- Items listed in a dataset
--------------------

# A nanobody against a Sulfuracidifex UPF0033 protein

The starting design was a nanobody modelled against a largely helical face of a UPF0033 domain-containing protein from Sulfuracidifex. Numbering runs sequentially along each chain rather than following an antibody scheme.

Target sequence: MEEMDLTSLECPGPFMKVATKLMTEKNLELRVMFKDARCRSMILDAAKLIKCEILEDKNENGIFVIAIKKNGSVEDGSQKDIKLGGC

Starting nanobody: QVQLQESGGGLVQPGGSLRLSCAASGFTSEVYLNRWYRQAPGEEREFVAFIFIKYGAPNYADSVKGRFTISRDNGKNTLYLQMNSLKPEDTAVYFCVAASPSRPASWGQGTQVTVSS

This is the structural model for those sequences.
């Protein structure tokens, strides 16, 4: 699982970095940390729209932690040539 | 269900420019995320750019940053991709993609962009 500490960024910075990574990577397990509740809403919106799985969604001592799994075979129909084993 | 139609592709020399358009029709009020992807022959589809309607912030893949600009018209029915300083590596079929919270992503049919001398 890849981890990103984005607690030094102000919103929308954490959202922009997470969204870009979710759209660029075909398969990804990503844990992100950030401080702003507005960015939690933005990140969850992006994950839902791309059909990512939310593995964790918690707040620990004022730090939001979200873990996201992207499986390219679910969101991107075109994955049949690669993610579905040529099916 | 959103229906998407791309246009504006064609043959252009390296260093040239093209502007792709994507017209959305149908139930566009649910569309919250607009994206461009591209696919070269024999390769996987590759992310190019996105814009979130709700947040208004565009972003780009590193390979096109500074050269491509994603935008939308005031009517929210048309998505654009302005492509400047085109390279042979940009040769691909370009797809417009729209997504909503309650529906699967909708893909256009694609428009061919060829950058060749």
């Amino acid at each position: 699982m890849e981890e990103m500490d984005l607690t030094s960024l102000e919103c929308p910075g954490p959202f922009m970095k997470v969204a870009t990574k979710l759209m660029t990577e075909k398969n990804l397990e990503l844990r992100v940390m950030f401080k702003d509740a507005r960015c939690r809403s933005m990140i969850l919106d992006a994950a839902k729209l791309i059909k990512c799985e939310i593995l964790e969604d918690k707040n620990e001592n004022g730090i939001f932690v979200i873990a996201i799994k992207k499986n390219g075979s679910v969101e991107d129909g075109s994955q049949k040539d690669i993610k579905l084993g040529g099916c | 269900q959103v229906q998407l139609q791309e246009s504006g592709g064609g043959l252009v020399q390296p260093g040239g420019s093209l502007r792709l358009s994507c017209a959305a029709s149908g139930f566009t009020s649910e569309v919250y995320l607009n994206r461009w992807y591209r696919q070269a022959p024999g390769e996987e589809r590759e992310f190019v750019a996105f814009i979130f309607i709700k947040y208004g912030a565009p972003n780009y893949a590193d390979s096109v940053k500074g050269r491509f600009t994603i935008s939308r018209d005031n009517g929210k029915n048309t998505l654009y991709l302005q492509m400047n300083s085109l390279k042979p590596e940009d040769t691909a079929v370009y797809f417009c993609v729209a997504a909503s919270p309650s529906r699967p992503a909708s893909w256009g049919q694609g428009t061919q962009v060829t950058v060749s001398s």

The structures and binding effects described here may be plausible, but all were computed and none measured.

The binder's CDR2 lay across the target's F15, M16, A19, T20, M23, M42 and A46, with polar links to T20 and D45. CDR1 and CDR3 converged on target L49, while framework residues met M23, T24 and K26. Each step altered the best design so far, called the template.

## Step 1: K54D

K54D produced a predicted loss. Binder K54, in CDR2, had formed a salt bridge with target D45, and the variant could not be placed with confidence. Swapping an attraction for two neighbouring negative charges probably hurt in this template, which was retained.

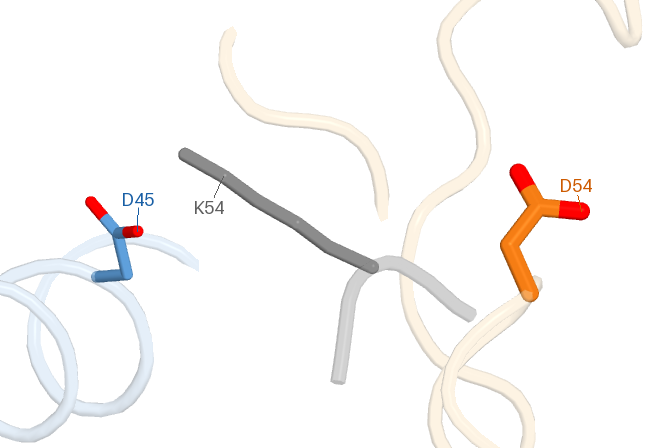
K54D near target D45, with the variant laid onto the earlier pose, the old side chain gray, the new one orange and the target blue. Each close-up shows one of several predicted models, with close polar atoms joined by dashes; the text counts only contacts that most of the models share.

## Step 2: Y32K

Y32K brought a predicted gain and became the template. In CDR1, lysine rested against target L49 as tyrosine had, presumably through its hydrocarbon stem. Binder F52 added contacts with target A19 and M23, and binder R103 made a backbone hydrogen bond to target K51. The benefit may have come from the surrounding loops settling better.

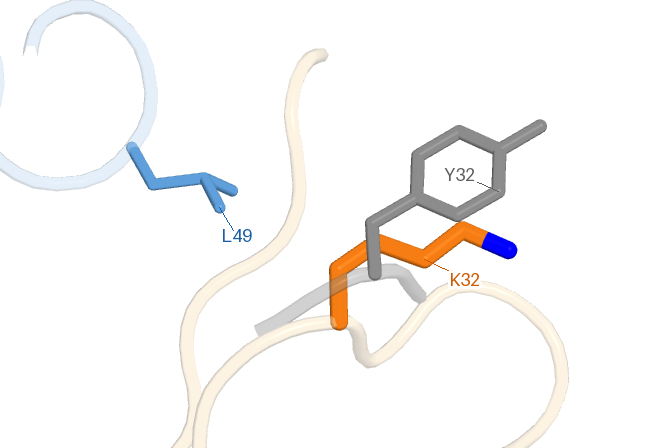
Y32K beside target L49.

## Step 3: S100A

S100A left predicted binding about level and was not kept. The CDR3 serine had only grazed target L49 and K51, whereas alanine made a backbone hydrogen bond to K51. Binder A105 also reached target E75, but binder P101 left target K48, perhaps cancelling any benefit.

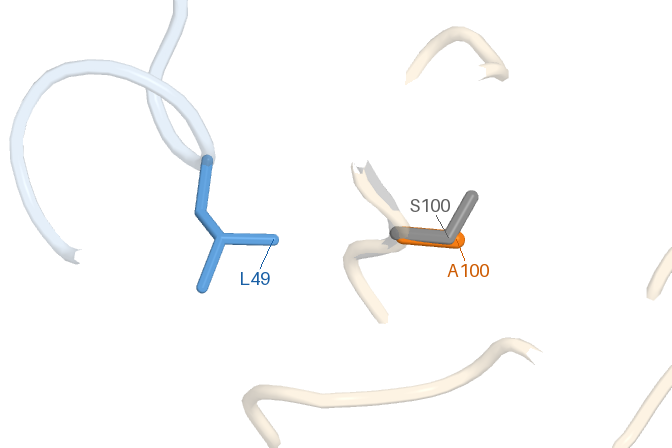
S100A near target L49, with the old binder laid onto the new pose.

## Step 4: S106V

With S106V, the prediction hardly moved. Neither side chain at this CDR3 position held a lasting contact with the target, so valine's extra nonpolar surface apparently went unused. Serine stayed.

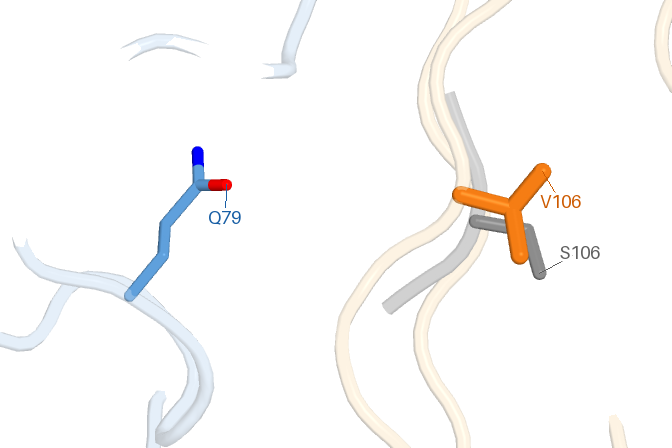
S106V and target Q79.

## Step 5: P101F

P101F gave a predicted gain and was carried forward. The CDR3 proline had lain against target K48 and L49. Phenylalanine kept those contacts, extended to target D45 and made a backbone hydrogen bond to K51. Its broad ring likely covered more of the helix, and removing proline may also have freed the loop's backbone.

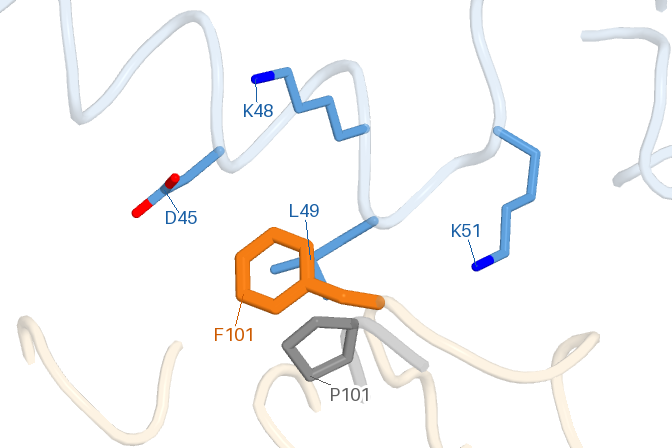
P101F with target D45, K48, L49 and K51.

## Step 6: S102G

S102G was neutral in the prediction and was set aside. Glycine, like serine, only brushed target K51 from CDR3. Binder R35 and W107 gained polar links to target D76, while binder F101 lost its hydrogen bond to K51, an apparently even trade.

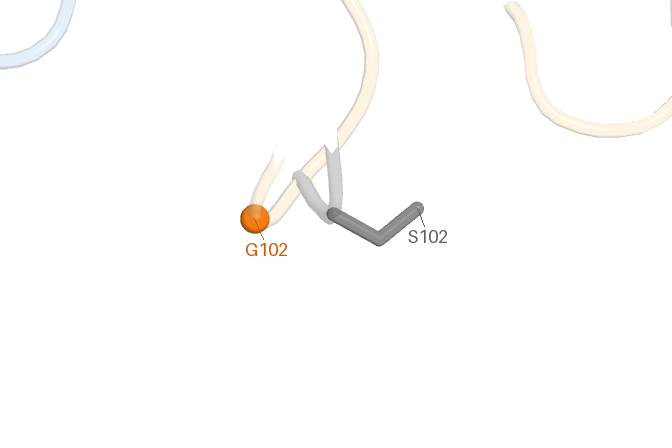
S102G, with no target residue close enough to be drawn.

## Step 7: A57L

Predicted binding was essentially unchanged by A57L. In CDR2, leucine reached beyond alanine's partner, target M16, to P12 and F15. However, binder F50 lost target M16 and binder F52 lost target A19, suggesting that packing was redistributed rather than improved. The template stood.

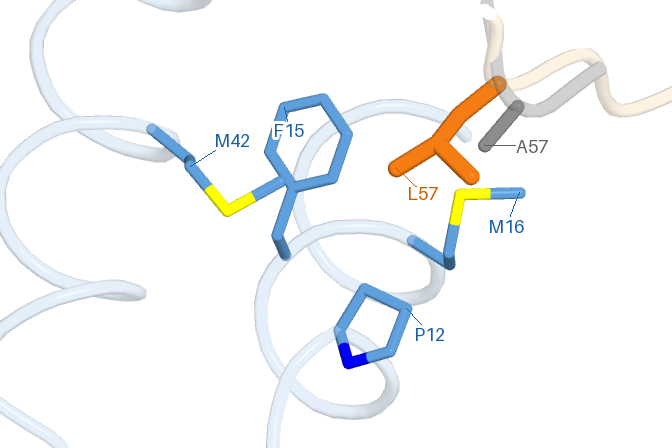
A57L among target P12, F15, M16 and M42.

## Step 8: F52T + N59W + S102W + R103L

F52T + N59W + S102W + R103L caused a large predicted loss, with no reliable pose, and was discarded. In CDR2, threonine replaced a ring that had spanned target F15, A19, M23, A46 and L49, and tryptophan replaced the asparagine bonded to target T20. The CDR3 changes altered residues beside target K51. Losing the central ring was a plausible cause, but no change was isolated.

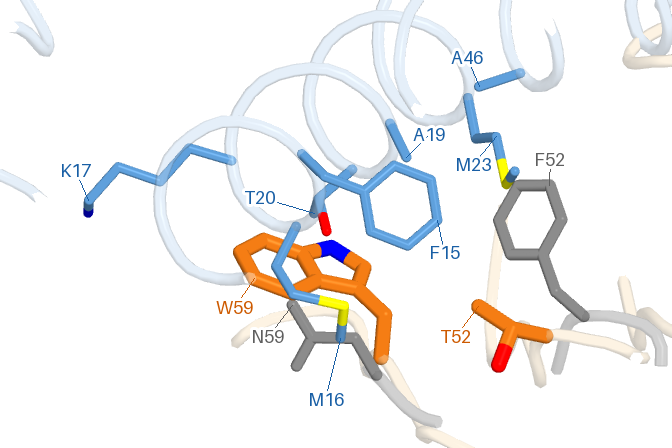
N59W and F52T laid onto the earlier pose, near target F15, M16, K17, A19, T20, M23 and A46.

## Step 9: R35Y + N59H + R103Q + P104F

--------------------

- Work required
Restate the records above in full and word for word, but do not carry over any pictures.

- Solution to the problem
# A nanobody against a Sulfuracidifex UPF0033 protein

The starting design was a nanobody modelled against a largely helical face of a UPF0033 domain-containing protein from Sulfuracidifex. Numbering runs sequentially along each chain rather than following an antibody scheme.

Target sequence: MEEMDLTSLECPGPFMKVATKLMTEKNLELRVMFKDARCRSMILDAAKLIKCEILEDKNENGIFVIAIKKNGSVEDGSQKDIKLGGC

Starting nanobody: QVQLQESGGGLVQPGGSLRLSCAASGFTSEVYLNRWYRQAPGEEREFVAFIFIKYGAPNYADSVKGRFTISRDNGKNTLYLQMNSLKPEDTAVYFCVAASPSRPASWGQGTQVTVSS

This is the structural model for those sequences.
């Protein structure tokens, strides 16, 4: 699982970095940390729209932690040539 | 269900420019995320750019940053991709993609962009 500490960024910075990574990577397990509740809403919106799985969604001592799994075979129909084993 | 139609592709020399358009029709009020992807022959589809309607912030893949600009018209029915300083590596079929919270992503049919001398 890849981890990103984005607690030094102000919103929308954490959202922009997470969204870009979710759209660029075909398969990804990503844990992100950030401080702003507005960015939690933005990140969850992006994950839902791309059909990512939310593995964790918690707040620990004022730090939001979200873990996201992207499986390219679910969101991107075109994955049949690669993610579905040529099916 | 959103229906998407791309246009504006064609043959252009390296260093040239093209502007792709994507017209959305149908139930566009649910569309919250607009994206461009591209696919070269024999390769996987590759992310190019996105814009979130709700947040208004565009972003780009590193390979096109500074050269491509994603935008939308005031009517929210048309998505654009302005492509400047085109390279042979940009040769691909370009797809417009729209997504909503309650529906699967909708893909256009694609428009061919060829950058060749």
């Amino acid at each position: 699982m890849e981890e990103m500490d984005l607690t030094s960024l102000e919103c929308p910075g954490p959202f922009m970095k997470v969204a870009t990574k979710l759209m660029t990577e075909k398969n990804l397990e990503l844990r992100v940390m950030f401080k702003d509740a507005r960015c939690r809403s933005m990140i969850l919106d992006a994950a839902k729209l791309i059909k990512c799985e939310i593995l964790e969604d918690k707040n620990e001592n004022g730090i939001f932690v979200i873990a996201i799994k992207k499986n390219g075979s679910v969101e991107d129909g075109s994955q049949k040539d690669i993610k579905l084993g040529g099916c | 269900q959103v229906q998407l139609q791309e246009s504006g592709g064609g043959l252009v020399q390296p260093g040239g420019s093209l502007r792709l358009s994507c017209a959305a029709s149908g139930f566009t009020s649910e569309v919250y995320l607009n994206r461009w992807y591209r696919q070269a022959p024999g390769e996987e589809r590759e992310f190019v750019a996105f814009i979130f309607i709700k947040y208004g912030a565009p972003n780009y893949a590193d390979s096109v940053k500074g050269r491509f600009t994603i935008s939308r018209d005031n009517g929210k029915n048309t998505l654009y991709l302005q492509m400047n300083s085109l390279k042979p590596e940009d040769t691909a079929v370009y797809f417009c993609v729209a997504a909503s919270p309650s529906r699967p992503a909708s893909w256009g049919q694609g428009t061919q962009v060829t950058v060749s001398s």

The structures and binding effects described here may be plausible, but all were computed and none measured.

The binder's CDR2 lay across the target's F15, M16, A19, T20, M23, M42 and A46, with polar links to T20 and D45. CDR1 and CDR3 converged on target L49, while framework residues met M23, T24 and K26. Each step altered the best design so far, called the template.

## Step 1: K54D

K54D produced a predicted loss. Binder K54, in CDR2, had formed a salt bridge with target D45, and the variant could not be placed with confidence. Swapping an attraction for two neighbouring negative charges probably hurt in this template, which was retained.

K54D near target D45, with the variant laid onto the earlier pose, the old side chain gray, the new one orange and the target blue. Each close-up shows one of several predicted models, with close polar atoms joined by dashes; the text counts only contacts that most of the models share.

## Step 2: Y32K

Y32K brought a predicted gain and became the template. In CDR1, lysine rested against target L49 as tyrosine had, presumably through its hydrocarbon stem. Binder F52 added contacts with target A19 and M23, and binder R103 made a backbone hydrogen bond to target K51. The benefit may have come from the surrounding loops settling better.

Y32K beside target L49.

## Step 3: S100A

S100A left predicted binding about level and was not kept. The CDR3 serine had only grazed target L49 and K51, whereas alanine made a backbone hydrogen bond to K51. Binder A105 also reached target E75, but binder P101 left target K48, perhaps cancelling any benefit.

S100A near target L49, with the old binder laid onto the new pose.

## Step 4: S106V

With S106V, the prediction hardly moved. Neither side chain at this CDR3 position held a lasting contact with the target, so valine's extra nonpolar surface apparently went unused. Serine stayed.

S106V and target Q79.

## Step 5: P101F

P101F gave a predicted gain and was carried forward. The CDR3 proline had lain against target K48 and L49. Phenylalanine kept those contacts, extended to target D45 and made a backbone hydrogen bond to K51. Its broad ring likely covered more of the helix, and removing proline may also have freed the loop's backbone.

P101F with target D45, K48, L49 and K51.

## Step 6: S102G

S102G was neutral in the prediction and was set aside. Glycine, like serine, only brushed target K51 from CDR3. Binder R35 and W107 gained polar links to target D76, while binder F101 lost its hydrogen bond to K51, an apparently even trade.

S102G, with no target residue close enough to be drawn.

## Step 7: A57L

Predicted binding was essentially unchanged by A57L. In CDR2, leucine reached beyond alanine's partner, target M16, to P12 and F15. However, binder F50 lost target M16 and binder F52 lost target A19, suggesting that packing was redistributed rather than improved. The template stood.

A57L among target P12, F15, M16 and M42.

## Step 8: F52T + N59W + S102W + R103L

F52T + N59W + S102W + R103L caused a large predicted loss, with no reliable pose, and was discarded. In CDR2, threonine replaced a ring that had spanned target F15, A19, M23, A46 and L49, and tryptophan replaced the asparagine bonded to target T20. The CDR3 changes altered residues beside target K51. Losing the central ring was a plausible cause, but no change was isolated.

N59W and F52T laid onto the earlier pose, near target F15, M16, K17, A19, T20, M23 and A46.

## Step 9: R35Y + N59H + R103Q + P104F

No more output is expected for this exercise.